La Bible est un livre de passage : de l’oppression à la liberté, de l’esclavage au service, de la peur à la confiance, de la mort à la vie.

La Bible est un livre d’aventures, c’est-à-dire un livre où des hommes et des femmes s’aventurent dans des lieux nouveaux, inconnus, étrangers, rencontrant des hommes et des femmes nouveaux, inconnus, étrangers, avec curiosité, courage et confiance, ce qui n’empêche pas les préjugés, les peurs et les erreurs.

La Bible est un livre de découvertes, découvertes de relations entre les humains et Dieu, et découvertes des variations de ces relations.

Avec tout cela, la Bible est un livre de sens, directions et significations, un sens possible à l’existence.

C’est bien ce dont parle l’Éternel à Abram : va vers toi, d’ici à là-bas.

Dieu ne lui dit pas « Viens vers moi » comme s’il fallait faire l’effort ou trouver le bon chemin pour de le rejoindre.
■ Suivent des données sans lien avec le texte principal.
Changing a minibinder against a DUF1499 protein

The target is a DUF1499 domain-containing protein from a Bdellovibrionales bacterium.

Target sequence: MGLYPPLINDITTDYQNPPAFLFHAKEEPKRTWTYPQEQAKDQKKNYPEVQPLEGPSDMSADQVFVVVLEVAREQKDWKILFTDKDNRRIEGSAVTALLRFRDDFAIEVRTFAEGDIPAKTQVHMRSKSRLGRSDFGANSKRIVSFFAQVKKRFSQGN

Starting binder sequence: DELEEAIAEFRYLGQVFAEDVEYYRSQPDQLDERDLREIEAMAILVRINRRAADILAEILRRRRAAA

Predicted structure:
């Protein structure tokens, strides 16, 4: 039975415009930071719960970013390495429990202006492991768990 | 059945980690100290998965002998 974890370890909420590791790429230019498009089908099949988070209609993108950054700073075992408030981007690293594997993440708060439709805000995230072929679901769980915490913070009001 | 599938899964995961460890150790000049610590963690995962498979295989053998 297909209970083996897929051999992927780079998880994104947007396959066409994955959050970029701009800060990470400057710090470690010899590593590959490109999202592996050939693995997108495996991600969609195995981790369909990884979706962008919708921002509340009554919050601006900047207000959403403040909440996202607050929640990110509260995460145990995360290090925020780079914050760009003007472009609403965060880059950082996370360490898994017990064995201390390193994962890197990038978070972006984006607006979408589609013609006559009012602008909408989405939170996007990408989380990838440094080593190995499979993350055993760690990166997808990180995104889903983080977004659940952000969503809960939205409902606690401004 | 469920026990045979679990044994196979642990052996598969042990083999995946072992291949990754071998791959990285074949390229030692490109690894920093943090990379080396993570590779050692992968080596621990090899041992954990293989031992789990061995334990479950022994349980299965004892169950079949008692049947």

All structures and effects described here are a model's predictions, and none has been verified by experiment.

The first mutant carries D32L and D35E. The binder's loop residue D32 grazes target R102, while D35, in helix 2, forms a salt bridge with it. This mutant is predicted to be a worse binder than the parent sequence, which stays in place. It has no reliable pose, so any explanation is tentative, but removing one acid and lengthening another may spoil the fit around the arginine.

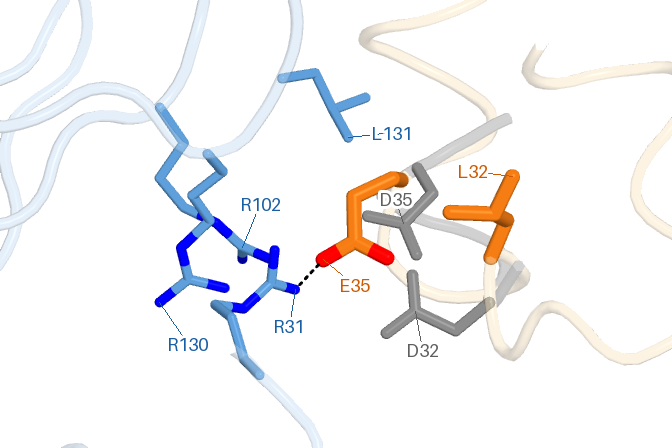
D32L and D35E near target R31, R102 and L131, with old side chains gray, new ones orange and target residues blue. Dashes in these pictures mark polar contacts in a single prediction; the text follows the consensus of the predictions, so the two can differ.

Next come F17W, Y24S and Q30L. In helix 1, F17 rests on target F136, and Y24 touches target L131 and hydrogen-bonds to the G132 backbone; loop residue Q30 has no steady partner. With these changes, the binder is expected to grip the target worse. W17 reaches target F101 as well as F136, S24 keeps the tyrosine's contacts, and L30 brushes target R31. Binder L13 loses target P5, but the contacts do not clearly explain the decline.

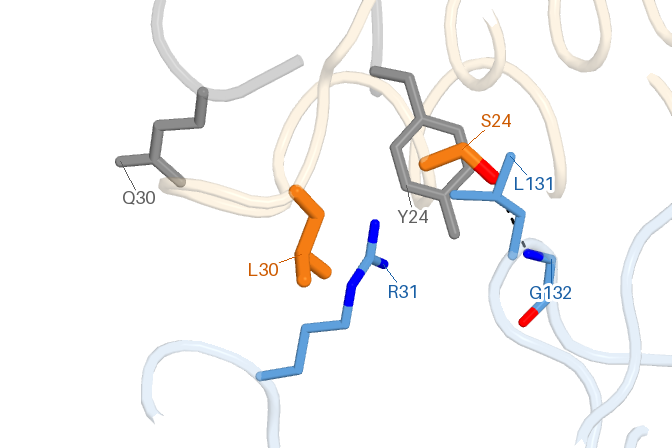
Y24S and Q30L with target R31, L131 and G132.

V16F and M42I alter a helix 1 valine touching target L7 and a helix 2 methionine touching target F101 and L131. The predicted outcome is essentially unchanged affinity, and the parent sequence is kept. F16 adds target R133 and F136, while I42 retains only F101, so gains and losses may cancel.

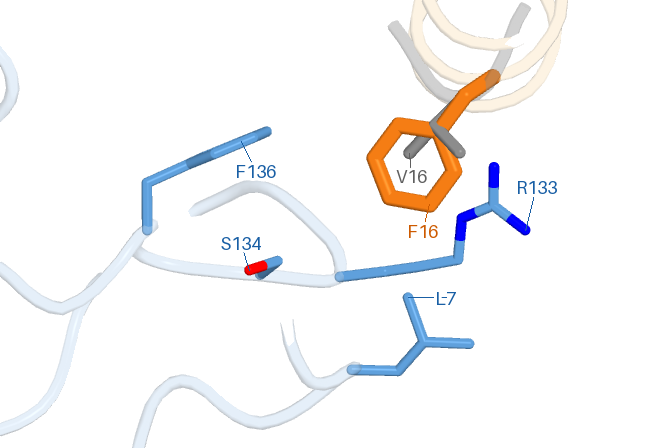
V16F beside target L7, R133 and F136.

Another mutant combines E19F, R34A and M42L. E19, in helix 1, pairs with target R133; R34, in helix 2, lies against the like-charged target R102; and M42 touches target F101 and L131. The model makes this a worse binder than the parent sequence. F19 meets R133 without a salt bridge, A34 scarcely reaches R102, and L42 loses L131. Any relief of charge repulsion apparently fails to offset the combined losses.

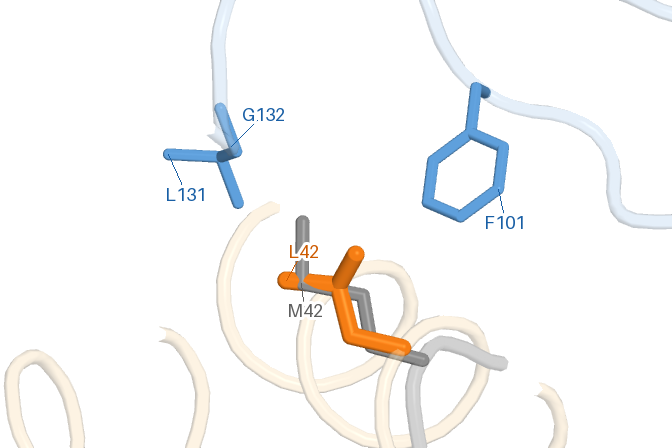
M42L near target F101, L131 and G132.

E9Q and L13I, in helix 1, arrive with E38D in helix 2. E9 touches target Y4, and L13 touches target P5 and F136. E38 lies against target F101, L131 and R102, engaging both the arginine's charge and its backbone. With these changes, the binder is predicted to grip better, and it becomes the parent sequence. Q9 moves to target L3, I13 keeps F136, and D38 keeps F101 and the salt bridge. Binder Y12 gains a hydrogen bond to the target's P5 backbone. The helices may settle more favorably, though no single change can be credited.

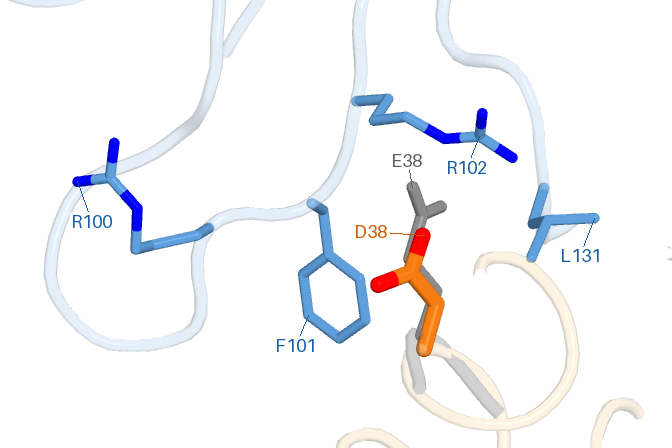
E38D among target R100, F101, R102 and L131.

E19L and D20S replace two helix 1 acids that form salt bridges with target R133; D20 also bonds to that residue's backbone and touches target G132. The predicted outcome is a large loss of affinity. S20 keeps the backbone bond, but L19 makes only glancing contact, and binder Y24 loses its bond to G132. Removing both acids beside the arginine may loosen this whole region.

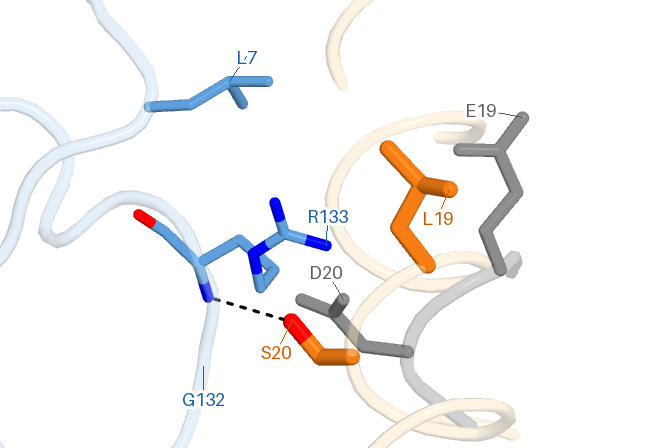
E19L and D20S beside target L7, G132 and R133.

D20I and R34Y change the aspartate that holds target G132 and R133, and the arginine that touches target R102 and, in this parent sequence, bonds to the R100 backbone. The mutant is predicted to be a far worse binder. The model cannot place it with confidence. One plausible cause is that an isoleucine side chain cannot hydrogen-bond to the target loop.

C’est Dieu qui rejoint Abram là où il est et il l’envoie non vers un lieu où Dieu serait plus ou mieux, mais vers lui-même, un Abram qui n’est pas encore celui auquel Dieu s’adresse. Dieu envoie Abram vers Abram, il envoie l’humain vers lui-même et c’est sur ce chemin que Dieu se tient toujours. L’aventure consiste en un devenir qui n’est ni un rêve ni une ambition ni une construction planifiée à l’avance et suivie d’étape en étape. 

Abram a 75 ans lorsque l’Éternel l’invite à ce voyage. Ce n’est pas tout jeune, surtout pour vous, catéchumènes ! D’une part vous n’avez pas à attendre un âge respectable pour vous sentir concernés, et d’autre part, il n’y a pas d’âge, un nouveau départ est toujours possible, il n’est jamais trop tard et c’est tout de même une bonne nouvelle…

Va vers toi, d’ici à là-bas. 

Là où se tient Abram lorsqu’il entend l’appel de l’Éternel, ce qu’il va quitter, c’est son pays, sa famille, la maison de son père. A l’autre bout du voyage, il trouvera la terre que l’Éternel lui fera voir, un avenir de grande nation et un nom que l’Éternel rendra grand. Ce voyage, c’est un élargissement, une mise au large, à la fois un agrandissement et une libération.

Abram est appelé à partir de ce qu’il considère comme sien : sa terre, sa famille, la maison de son père, et qui en même temps le limite, pour aller vers ce qui ne lui appartient pas. Un chemin pour se déprendre de ce qui le définit vers ce qui est à recevoir de l’Éternel et qui ne correspond pas à ce qu’il aurait trouvé chez lui. 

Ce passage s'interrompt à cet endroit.